Diana: In my heart, I’ve always been a writer. Writing has been a part of my studies and all of my job functions. And I have wanted to write a book ever since I can remember, only I didn’t have a story to tell. But, of course, I did. And it lent itself well to my preferred genre, erotic romance.
I’m the owner of a wine agency and have worked with legendary producers of rare and prestigious wines since 2004. I’ve stayed in famous wine-producing châteaux (castles/estates) and attended fabulous black-tie galas in Bordeaux, for example. As an insider, I’ve had a front row seat to this glamorous hedonistic world and the bigger than life individuals that pass through it. An idea started to germinate. My heroine would be the owner of a wine agency specializing in upscale wines. And it would put her in the path of a European billionaire industrialist — not unheard of in my business.

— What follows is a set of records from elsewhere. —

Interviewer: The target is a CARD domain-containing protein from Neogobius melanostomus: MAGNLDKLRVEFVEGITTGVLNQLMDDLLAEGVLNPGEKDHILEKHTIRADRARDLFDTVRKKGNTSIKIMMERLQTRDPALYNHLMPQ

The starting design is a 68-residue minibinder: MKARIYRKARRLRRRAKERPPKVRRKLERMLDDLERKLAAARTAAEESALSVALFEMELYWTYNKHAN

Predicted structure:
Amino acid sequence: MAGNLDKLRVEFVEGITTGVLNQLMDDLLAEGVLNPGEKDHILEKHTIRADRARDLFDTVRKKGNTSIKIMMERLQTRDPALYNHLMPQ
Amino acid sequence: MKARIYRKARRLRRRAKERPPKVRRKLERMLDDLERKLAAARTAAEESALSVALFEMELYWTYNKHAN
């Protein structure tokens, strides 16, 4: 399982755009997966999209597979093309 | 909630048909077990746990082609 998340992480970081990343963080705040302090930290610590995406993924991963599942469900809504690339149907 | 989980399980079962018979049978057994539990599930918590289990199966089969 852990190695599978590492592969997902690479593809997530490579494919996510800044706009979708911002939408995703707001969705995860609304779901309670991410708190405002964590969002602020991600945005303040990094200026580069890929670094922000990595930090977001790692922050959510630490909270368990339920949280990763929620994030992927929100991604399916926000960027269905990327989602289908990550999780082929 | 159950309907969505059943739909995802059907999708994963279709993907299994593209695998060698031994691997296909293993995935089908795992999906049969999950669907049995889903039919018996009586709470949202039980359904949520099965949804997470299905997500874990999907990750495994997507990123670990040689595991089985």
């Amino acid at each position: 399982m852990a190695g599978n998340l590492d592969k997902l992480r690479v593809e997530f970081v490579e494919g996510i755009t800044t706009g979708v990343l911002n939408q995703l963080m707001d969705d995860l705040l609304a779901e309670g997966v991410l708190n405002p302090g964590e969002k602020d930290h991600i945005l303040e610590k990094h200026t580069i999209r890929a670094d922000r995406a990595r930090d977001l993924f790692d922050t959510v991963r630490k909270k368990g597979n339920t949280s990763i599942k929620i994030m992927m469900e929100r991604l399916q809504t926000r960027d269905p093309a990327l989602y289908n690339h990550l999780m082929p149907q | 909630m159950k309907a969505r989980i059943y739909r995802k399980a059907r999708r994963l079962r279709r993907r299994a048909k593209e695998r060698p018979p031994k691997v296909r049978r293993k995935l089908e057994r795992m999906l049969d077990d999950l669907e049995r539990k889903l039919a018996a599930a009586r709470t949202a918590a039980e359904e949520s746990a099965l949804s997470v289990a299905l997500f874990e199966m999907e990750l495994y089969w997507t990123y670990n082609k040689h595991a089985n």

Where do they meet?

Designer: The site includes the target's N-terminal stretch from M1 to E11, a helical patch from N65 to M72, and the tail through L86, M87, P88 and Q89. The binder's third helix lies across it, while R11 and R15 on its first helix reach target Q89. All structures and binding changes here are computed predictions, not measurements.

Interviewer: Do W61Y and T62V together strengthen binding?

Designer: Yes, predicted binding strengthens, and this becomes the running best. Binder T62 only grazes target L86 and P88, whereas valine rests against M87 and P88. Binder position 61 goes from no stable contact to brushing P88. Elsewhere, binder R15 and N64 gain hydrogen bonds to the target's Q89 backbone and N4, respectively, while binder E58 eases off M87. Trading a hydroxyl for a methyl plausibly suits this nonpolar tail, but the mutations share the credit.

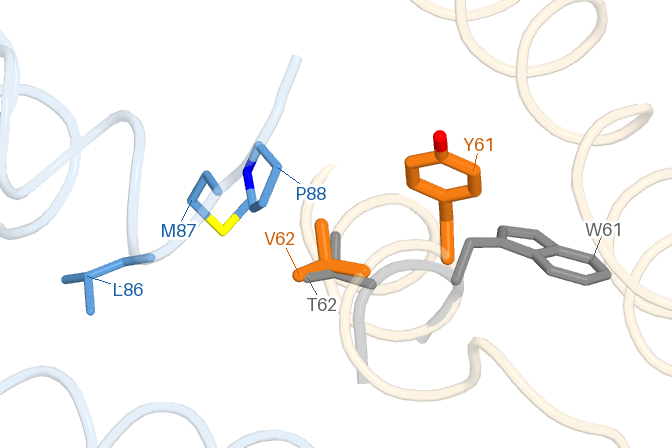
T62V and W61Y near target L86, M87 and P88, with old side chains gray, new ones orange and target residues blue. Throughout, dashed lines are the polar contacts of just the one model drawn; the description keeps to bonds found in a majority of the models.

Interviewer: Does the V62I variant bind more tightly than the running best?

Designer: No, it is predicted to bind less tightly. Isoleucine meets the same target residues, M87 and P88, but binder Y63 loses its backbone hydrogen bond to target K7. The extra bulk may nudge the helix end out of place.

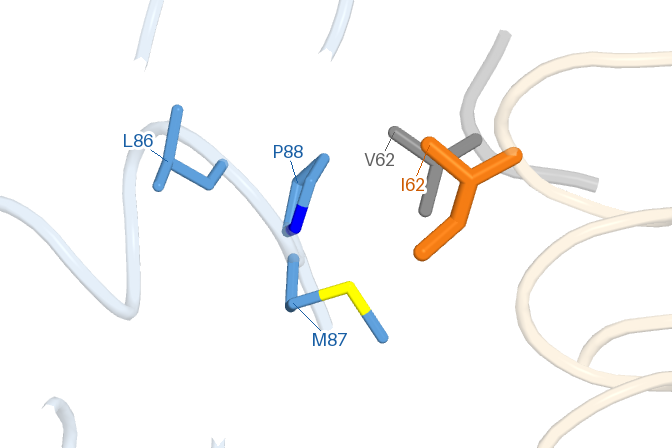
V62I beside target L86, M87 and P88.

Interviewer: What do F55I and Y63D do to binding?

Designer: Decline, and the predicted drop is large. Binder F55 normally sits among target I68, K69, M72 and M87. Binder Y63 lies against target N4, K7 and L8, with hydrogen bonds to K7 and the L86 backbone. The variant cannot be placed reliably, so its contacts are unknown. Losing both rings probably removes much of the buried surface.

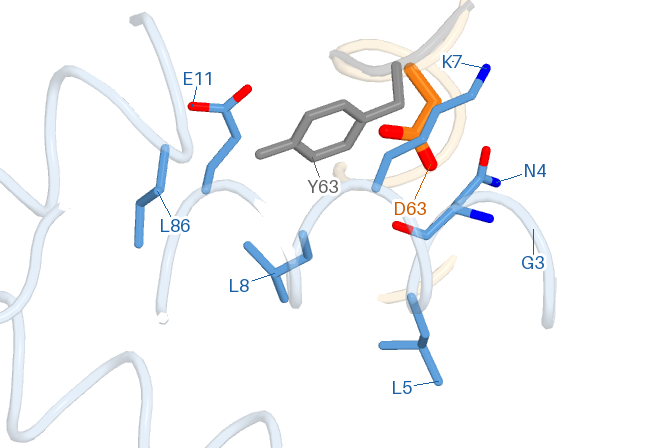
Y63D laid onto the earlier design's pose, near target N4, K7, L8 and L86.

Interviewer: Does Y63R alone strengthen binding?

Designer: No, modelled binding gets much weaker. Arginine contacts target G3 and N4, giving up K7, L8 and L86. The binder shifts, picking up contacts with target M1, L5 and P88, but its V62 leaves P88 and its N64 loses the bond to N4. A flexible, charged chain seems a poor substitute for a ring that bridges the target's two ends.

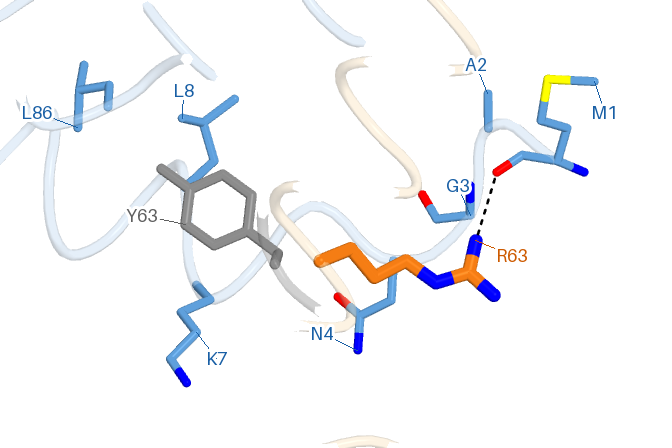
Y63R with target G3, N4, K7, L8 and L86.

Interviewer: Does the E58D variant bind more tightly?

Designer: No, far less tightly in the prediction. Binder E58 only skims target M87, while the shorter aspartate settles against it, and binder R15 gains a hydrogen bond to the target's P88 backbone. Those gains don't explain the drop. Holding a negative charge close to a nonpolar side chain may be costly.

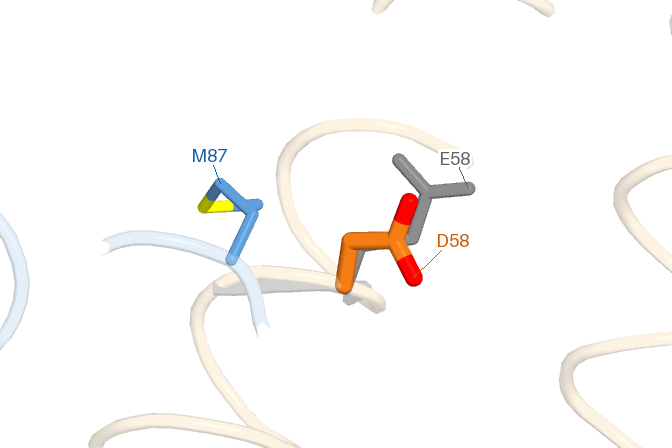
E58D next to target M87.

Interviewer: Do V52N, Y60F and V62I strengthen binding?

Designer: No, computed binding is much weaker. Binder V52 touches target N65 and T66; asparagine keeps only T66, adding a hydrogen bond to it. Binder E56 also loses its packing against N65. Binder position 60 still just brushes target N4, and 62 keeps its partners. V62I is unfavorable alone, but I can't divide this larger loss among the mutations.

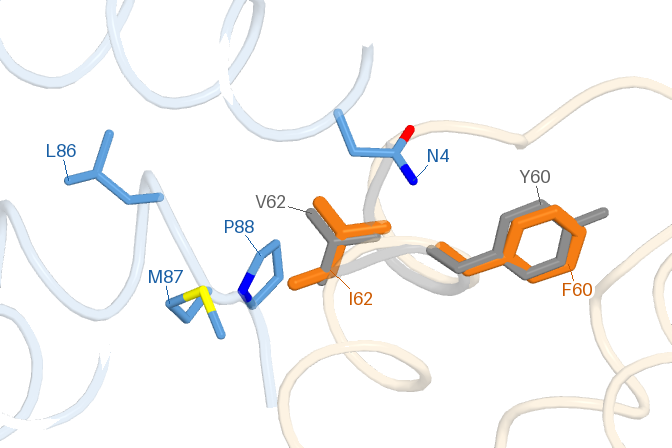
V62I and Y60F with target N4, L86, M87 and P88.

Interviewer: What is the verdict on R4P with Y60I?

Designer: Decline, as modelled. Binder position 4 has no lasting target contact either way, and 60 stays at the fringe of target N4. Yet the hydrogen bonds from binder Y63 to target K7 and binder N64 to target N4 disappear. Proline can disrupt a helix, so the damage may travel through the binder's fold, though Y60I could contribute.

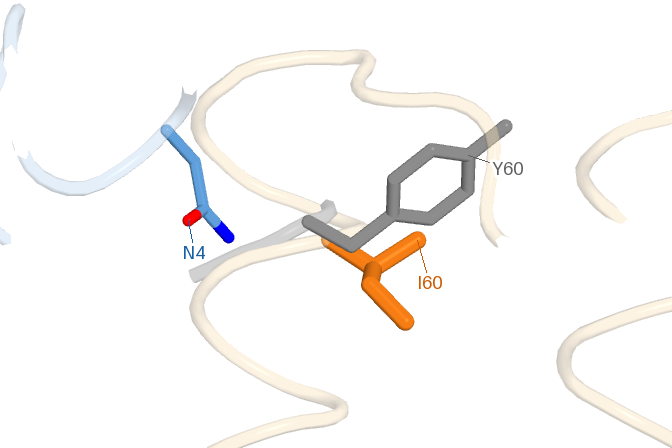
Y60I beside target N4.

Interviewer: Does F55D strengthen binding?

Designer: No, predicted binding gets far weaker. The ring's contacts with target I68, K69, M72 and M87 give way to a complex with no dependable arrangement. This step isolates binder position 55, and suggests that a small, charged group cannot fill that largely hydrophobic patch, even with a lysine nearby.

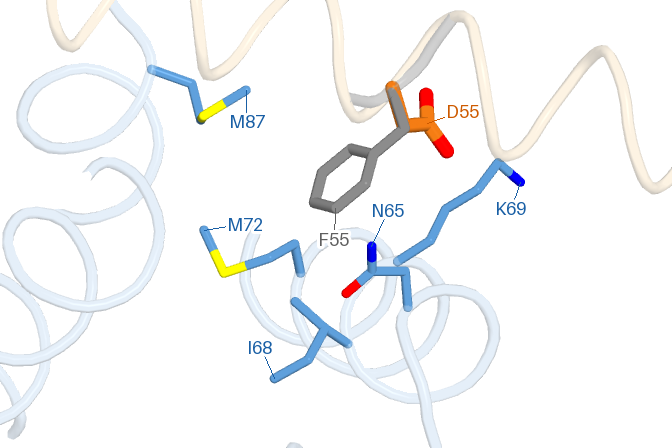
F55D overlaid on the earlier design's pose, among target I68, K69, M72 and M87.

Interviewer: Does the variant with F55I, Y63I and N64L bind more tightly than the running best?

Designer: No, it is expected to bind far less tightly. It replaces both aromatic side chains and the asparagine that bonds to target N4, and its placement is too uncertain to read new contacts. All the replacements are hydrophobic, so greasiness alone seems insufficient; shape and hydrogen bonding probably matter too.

One of my wine producers suggested that I write a series and continue the wine theme. I thought it was a great idea. And besides, I kept writing supporting and minor characters that demanded their own stories. They wouldn’t leave me alone. I had no choice. That’s how the Desire & Luxury Wine Series was born. By the way, the titles of my four books in the series were borrowed from the wine industry but hint at a different meaning.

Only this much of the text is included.